» **What you need to do**
Identify all lines below that hold "design" and collect them.

» **Entries taken from a collection**

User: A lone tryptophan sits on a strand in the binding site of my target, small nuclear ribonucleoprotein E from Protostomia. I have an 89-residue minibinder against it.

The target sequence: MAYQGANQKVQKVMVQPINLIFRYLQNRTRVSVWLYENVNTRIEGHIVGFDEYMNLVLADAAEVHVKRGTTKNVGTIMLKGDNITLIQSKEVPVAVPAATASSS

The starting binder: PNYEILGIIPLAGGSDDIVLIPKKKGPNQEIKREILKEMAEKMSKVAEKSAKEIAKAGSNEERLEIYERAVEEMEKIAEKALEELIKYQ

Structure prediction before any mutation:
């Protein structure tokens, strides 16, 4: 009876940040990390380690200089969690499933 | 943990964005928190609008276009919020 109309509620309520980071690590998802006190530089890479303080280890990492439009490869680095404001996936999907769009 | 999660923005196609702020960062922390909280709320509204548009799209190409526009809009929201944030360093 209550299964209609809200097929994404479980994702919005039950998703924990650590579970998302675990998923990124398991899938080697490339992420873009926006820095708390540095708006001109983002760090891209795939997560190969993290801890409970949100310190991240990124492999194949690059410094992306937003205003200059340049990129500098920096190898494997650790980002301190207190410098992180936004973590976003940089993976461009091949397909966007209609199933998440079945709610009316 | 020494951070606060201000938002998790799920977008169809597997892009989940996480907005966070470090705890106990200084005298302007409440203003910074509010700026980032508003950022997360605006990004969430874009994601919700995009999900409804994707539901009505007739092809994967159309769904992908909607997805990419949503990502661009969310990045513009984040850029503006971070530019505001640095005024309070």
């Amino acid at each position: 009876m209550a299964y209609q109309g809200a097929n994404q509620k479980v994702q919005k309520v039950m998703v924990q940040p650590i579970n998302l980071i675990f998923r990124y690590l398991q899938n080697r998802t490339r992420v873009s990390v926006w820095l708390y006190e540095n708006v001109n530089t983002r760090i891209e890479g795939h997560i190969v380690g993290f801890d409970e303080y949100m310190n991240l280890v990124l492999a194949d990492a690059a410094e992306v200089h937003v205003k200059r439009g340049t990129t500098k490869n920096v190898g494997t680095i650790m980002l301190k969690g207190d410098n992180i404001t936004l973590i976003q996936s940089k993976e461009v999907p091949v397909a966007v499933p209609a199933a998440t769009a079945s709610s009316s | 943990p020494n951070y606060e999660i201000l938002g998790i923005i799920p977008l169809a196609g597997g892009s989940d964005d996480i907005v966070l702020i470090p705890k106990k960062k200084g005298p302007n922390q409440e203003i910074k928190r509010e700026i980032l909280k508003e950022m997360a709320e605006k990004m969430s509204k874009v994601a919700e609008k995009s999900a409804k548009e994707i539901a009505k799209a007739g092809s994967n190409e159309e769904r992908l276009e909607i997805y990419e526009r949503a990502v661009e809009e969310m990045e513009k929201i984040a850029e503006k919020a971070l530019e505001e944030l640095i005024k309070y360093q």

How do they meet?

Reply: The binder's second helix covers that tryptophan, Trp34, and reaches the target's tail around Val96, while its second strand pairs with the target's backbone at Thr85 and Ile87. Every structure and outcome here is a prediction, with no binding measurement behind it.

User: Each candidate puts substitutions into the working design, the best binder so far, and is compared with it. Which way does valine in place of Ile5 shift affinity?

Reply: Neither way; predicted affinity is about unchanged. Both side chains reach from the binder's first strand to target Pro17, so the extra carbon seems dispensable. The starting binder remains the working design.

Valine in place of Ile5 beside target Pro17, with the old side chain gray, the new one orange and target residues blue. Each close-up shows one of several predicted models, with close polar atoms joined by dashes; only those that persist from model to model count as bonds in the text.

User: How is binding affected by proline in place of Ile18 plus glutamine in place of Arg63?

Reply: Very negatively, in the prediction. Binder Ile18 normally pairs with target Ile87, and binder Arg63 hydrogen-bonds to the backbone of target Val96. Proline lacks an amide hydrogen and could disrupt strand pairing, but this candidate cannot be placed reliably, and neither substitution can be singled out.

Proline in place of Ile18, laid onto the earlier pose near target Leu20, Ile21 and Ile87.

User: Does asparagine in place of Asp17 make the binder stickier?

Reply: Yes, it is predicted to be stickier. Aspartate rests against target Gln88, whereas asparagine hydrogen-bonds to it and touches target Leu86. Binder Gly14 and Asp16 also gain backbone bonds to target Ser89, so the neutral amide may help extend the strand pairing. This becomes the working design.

» **Completed task**
User: Each candidate puts substitutions into the working design, the best binder so far, and is compared with it. Which way does valine in place of Ile5 shift affinity?
Reply: Neither way; predicted affinity is about unchanged. Both side chains reach from the binder's first strand to target Pro17, so the extra carbon seems dispensable. The starting binder remains the working design.
Reply: Yes, it is predicted to be stickier. Aspartate rests against target Gln88, whereas asparagine hydrogen-bonds to it and touches target Leu86. Binder Gly14 and Asp16 also gain backbone bonds to target Ser89, so the neutral amide may help extend the strand pairing. This becomes the working design.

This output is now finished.